* [YOUR INSTRUCTIONS] Report the count of lines containing the word "acid" in these records, with no other text.

* [TASK INPUT]
== Segment start ==
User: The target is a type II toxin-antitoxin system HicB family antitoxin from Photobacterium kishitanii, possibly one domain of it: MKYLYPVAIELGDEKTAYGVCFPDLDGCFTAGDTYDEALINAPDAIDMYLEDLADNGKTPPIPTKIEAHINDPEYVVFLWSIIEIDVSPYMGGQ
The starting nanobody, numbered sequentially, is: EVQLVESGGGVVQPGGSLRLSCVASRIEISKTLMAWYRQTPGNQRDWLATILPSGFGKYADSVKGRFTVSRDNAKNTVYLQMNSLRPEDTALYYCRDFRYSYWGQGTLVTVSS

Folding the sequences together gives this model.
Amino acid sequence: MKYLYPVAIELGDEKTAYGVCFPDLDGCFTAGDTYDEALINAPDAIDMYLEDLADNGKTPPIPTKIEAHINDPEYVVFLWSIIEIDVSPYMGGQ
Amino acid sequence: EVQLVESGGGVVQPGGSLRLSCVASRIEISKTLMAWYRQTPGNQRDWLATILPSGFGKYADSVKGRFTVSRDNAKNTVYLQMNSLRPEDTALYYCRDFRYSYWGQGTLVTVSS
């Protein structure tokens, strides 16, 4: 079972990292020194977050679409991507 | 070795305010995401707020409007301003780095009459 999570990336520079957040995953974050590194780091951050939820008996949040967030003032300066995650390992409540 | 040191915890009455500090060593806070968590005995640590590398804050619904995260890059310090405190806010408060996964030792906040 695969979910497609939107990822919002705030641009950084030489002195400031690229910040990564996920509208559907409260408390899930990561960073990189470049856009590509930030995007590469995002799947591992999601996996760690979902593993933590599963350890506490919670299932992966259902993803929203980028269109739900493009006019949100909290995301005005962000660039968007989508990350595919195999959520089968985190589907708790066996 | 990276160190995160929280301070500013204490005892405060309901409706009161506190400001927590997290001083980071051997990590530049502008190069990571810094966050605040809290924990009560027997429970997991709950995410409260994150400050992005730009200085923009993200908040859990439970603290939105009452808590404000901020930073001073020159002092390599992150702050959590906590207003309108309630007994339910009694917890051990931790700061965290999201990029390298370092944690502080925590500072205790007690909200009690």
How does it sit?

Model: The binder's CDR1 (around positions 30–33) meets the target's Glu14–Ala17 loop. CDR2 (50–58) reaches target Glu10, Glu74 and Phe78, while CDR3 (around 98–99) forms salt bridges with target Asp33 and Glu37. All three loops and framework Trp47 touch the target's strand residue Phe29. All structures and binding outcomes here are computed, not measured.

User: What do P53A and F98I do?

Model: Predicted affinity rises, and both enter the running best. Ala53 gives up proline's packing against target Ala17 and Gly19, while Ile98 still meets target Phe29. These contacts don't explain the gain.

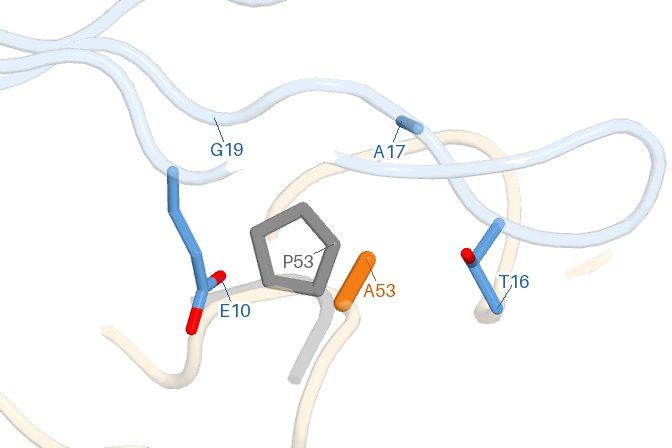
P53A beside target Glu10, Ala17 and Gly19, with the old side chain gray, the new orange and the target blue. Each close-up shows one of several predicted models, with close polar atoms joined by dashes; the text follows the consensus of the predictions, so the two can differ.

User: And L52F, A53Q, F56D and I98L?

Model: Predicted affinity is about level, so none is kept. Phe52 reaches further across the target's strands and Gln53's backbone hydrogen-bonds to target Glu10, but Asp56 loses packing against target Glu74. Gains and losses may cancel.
== Segment end ==
* [EXERCISE RESULT] 2